WHAT THE TASK REQUIRES: Reproduce only the top of the records, down to and including the line containing "Computed backbone of".

Extracted records:
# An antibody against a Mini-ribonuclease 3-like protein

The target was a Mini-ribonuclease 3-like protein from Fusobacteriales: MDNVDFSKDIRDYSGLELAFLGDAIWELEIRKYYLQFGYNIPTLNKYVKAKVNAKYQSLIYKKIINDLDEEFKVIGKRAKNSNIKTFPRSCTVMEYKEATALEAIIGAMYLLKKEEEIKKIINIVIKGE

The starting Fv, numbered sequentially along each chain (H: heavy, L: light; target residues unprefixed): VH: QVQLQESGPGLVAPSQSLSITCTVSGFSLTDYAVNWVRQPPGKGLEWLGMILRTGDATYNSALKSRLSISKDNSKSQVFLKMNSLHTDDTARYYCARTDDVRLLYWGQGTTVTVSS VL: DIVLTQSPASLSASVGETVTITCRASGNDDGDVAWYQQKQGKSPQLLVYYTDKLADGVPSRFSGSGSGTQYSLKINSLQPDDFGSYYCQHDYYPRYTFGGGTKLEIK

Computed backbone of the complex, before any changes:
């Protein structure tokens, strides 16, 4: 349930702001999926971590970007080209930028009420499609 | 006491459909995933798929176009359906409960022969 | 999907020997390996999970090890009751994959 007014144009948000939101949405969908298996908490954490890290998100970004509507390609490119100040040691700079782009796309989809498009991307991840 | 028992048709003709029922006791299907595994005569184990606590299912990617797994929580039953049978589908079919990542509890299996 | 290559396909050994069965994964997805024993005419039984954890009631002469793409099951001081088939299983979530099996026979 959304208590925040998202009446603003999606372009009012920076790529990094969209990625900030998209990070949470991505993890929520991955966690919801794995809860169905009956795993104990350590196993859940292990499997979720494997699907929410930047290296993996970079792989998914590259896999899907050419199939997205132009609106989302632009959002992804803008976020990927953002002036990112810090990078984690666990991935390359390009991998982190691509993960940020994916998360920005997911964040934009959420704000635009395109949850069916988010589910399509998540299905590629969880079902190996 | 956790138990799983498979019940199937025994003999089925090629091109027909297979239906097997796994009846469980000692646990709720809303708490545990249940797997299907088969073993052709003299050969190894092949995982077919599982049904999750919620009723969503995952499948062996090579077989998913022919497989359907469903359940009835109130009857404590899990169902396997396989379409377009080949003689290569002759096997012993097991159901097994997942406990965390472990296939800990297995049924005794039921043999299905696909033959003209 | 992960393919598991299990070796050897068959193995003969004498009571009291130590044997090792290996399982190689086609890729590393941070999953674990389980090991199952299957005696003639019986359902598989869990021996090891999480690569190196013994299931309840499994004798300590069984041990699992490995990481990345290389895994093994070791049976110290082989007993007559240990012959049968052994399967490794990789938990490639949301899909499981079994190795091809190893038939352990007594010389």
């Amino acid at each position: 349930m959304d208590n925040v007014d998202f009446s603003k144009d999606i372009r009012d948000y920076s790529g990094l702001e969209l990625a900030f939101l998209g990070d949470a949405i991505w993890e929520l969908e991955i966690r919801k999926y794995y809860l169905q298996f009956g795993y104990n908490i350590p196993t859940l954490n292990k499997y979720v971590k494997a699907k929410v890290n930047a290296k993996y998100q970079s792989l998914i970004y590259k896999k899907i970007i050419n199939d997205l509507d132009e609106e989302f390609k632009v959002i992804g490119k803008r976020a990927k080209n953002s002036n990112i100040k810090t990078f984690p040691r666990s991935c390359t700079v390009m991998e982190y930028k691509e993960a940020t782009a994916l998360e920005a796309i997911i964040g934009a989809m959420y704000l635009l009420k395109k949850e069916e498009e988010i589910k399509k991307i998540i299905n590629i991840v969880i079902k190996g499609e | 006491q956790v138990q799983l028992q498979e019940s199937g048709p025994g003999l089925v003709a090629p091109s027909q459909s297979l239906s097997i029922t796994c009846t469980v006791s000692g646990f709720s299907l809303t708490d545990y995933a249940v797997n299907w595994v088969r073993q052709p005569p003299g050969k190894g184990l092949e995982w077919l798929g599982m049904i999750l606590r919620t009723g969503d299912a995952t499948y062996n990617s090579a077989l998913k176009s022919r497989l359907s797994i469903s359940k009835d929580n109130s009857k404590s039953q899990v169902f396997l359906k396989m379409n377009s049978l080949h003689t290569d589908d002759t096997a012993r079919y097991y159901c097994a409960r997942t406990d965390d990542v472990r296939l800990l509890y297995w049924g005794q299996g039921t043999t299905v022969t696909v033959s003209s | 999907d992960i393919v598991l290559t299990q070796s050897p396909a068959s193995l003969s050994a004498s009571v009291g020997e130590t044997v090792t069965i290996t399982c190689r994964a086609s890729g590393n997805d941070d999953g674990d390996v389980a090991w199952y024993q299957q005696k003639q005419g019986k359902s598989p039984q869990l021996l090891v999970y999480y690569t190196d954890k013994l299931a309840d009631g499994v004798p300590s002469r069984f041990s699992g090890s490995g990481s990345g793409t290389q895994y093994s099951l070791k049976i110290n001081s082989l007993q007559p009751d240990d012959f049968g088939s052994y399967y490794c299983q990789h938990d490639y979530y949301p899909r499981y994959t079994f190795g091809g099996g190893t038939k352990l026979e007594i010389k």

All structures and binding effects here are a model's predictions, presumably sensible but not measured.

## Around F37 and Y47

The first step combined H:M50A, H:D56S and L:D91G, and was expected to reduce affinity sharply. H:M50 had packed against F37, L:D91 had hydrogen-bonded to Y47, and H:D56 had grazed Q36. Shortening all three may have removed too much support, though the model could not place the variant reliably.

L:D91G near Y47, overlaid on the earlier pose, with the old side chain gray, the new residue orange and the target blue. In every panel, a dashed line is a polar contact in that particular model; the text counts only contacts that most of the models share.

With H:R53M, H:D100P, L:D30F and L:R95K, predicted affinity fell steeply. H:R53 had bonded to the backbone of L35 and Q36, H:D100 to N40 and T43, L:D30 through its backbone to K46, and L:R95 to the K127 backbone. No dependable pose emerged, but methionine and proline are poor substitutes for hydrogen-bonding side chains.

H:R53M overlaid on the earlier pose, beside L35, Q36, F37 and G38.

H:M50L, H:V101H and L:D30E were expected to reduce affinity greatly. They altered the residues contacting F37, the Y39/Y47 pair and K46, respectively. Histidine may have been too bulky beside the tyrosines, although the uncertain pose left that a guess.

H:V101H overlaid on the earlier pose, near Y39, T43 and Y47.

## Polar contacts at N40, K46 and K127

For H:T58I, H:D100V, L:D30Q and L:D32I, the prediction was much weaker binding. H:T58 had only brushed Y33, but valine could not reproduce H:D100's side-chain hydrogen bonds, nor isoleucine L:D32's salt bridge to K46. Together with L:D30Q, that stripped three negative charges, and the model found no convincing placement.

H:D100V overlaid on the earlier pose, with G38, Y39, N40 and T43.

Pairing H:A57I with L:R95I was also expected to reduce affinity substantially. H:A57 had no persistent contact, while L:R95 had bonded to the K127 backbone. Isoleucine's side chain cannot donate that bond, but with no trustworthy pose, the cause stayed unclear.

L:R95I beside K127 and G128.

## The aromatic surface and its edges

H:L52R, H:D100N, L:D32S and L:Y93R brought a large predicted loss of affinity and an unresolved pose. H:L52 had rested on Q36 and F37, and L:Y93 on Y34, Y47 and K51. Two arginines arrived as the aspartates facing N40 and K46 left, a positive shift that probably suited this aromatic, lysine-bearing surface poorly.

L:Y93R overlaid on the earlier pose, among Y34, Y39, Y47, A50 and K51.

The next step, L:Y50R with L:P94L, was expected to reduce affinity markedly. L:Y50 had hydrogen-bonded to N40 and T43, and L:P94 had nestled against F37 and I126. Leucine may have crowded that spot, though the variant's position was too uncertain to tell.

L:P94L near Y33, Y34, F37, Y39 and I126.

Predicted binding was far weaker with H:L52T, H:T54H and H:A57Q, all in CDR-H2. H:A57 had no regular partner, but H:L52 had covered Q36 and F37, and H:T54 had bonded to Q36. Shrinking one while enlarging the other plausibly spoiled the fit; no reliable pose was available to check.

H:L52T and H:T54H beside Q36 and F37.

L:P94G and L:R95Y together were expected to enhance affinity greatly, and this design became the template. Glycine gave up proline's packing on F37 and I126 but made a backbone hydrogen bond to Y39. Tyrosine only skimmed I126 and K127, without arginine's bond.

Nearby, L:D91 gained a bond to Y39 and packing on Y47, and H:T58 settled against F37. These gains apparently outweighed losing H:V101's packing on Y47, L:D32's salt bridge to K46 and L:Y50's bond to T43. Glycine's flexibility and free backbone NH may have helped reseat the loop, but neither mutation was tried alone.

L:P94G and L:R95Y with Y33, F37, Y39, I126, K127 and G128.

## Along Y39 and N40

OUTPUT BELOW:
# An antibody against a Mini-ribonuclease 3-like protein

The target was a Mini-ribonuclease 3-like protein from Fusobacteriales: MDNVDFSKDIRDYSGLELAFLGDAIWELEIRKYYLQFGYNIPTLNKYVKAKVNAKYQSLIYKKIINDLDEEFKVIGKRAKNSNIKTFPRSCTVMEYKEATALEAIIGAMYLLKKEEEIKKIINIVIKGE

The starting Fv, numbered sequentially along each chain (H: heavy, L: light; target residues unprefixed): VH: QVQLQESGPGLVAPSQSLSITCTVSGFSLTDYAVNWVRQPPGKGLEWLGMILRTGDATYNSALKSRLSISKDNSKSQVFLKMNSLHTDDTARYYCARTDDVRLLYWGQGTTVTVSS VL: DIVLTQSPASLSASVGETVTITCRASGNDDGDVAWYQQKQGKSPQLLVYYTDKLADGVPSRFSGSGSGTQYSLKINSLQPDDFGSYYCQHDYYPRYTFGGGTKLEIK

Computed backbone of the complex, before any changes:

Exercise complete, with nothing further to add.